(Records excerpted from a collection)
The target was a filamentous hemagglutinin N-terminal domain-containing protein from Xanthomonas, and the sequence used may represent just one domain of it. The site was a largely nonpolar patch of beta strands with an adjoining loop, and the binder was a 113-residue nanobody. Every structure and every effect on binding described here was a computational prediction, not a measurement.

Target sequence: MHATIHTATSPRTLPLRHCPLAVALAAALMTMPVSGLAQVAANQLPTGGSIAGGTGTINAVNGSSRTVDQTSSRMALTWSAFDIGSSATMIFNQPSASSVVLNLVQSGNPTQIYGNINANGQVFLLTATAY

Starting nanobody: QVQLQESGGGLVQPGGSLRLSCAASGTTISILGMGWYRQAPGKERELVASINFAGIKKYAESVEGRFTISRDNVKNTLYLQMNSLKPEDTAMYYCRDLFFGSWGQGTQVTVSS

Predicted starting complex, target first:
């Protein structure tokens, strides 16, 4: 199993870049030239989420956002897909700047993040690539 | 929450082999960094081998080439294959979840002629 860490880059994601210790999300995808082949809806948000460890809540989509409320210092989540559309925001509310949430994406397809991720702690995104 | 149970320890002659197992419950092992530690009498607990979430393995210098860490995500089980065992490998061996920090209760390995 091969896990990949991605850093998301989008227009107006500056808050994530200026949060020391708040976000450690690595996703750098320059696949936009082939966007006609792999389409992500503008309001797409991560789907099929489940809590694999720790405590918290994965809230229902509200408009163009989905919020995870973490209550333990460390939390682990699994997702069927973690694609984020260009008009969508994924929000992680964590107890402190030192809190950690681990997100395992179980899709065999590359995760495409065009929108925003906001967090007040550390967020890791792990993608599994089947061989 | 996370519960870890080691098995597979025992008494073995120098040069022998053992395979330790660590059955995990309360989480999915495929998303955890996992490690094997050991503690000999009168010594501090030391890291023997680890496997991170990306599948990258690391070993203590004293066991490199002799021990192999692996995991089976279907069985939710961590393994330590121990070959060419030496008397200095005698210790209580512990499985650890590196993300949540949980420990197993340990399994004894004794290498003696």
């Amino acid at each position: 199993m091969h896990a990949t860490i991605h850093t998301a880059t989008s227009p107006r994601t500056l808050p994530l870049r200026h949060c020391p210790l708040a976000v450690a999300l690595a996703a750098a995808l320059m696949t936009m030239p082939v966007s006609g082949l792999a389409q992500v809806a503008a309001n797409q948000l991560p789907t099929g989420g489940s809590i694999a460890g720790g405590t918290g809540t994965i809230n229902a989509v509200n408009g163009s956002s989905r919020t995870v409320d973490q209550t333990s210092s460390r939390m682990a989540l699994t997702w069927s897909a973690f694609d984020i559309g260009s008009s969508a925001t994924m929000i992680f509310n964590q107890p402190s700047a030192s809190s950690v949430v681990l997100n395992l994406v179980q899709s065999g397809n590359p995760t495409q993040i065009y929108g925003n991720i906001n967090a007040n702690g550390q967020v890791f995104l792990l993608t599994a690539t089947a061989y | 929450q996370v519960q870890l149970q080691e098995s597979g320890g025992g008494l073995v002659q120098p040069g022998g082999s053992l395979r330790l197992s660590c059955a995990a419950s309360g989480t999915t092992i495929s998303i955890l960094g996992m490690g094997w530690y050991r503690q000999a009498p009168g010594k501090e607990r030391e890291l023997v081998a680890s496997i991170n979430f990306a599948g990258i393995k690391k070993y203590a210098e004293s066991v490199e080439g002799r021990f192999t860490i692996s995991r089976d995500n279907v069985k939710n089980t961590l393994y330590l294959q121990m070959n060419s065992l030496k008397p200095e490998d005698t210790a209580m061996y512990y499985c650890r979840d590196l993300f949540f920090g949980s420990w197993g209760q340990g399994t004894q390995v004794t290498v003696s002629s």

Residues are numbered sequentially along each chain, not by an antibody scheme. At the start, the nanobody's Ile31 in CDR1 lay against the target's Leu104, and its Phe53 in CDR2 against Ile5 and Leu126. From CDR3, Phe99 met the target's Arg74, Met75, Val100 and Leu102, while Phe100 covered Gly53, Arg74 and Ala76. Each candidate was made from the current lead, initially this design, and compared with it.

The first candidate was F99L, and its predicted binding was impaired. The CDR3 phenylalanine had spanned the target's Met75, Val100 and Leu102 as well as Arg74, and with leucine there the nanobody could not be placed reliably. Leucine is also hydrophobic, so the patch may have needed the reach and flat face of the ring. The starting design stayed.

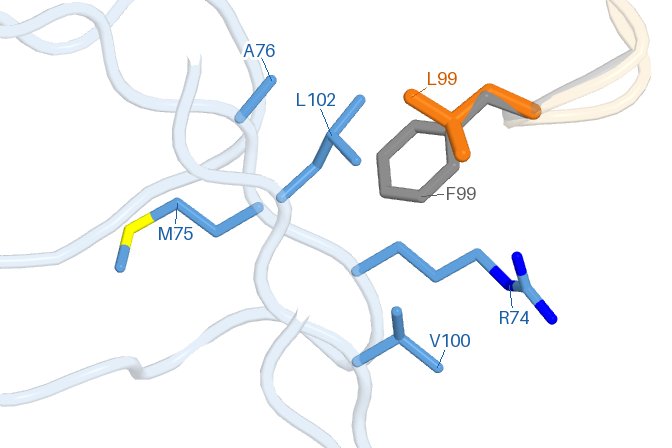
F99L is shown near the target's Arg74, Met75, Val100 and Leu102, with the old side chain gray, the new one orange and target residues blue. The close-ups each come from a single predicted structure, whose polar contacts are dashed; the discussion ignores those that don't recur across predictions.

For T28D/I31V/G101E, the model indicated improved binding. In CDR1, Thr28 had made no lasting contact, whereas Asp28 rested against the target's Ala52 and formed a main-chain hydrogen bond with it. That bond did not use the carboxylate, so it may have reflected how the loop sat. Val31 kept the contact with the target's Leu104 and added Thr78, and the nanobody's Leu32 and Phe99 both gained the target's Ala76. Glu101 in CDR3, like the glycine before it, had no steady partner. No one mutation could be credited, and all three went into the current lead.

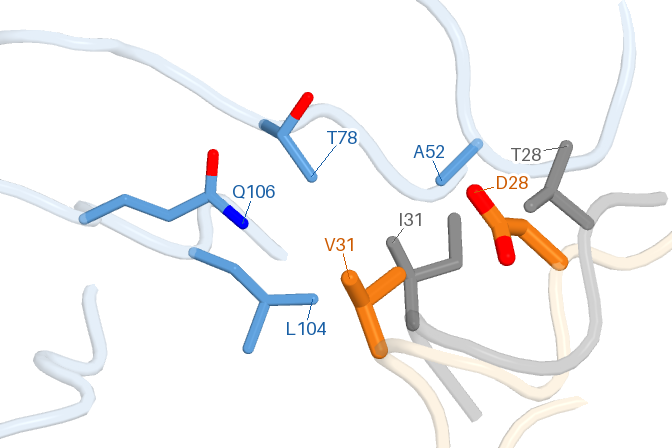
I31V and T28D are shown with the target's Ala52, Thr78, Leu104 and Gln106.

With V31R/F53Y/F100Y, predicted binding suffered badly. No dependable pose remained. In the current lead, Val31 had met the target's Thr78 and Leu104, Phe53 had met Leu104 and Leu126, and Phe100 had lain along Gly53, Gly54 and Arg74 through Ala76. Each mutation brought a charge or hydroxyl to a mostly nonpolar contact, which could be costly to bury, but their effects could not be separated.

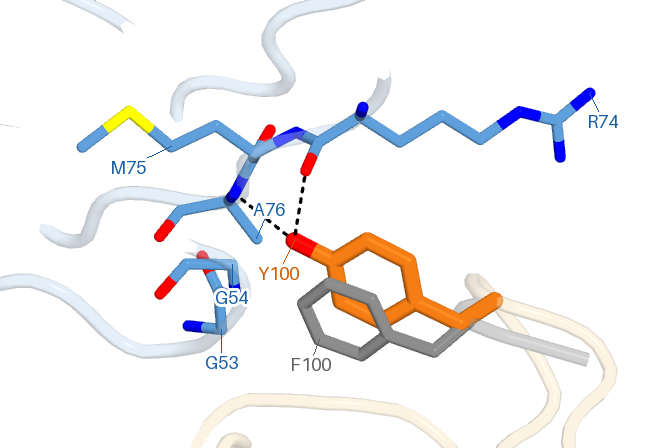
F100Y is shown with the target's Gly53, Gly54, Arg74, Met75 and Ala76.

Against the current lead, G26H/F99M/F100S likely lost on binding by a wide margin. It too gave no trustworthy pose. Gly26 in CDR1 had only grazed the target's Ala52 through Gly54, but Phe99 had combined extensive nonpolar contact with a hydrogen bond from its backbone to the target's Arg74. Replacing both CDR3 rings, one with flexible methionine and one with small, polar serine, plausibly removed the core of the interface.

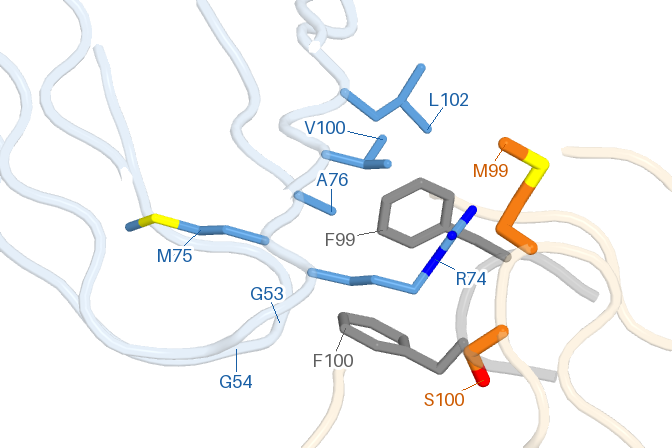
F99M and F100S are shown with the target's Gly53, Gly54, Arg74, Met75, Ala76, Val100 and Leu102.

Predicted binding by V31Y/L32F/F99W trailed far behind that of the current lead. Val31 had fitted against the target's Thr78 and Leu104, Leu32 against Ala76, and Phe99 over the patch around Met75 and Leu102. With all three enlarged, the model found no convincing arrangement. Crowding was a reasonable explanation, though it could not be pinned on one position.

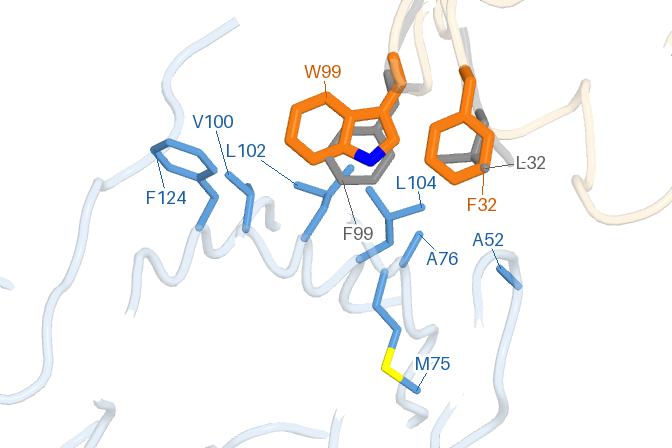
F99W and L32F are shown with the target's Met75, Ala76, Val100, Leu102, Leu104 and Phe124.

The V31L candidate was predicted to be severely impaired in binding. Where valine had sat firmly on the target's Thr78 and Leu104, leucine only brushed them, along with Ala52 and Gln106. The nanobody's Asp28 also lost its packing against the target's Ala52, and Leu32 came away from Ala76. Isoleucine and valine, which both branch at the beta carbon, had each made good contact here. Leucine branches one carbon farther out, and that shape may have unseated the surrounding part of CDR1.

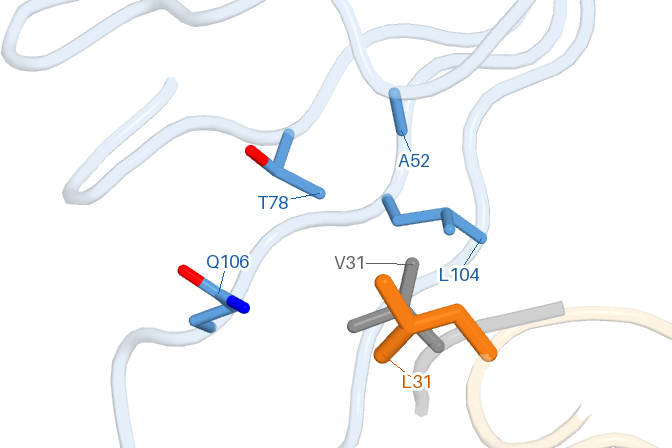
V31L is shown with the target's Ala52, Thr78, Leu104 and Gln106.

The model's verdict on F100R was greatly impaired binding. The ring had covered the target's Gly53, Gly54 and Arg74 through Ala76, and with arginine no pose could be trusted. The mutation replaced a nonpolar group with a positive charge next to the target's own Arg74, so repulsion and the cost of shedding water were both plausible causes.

* Goal of the exercise
In the records above, return precisely the line containing "V31L is shown" and each line that comes after it, up to the final one.

* Finished exercise
V31L is shown with the target's Ala52, Thr78, Leu104 and Gln106.

The model's verdict on F100R was greatly impaired binding. The ring had covered the target's Gly53, Gly54 and Arg74 through Ala76, and with arginine no pose could be trusted. The mutation replaced a nonpolar group with a positive charge next to the target's own Arg74, so repulsion and the cost of shedding water were both plausible causes.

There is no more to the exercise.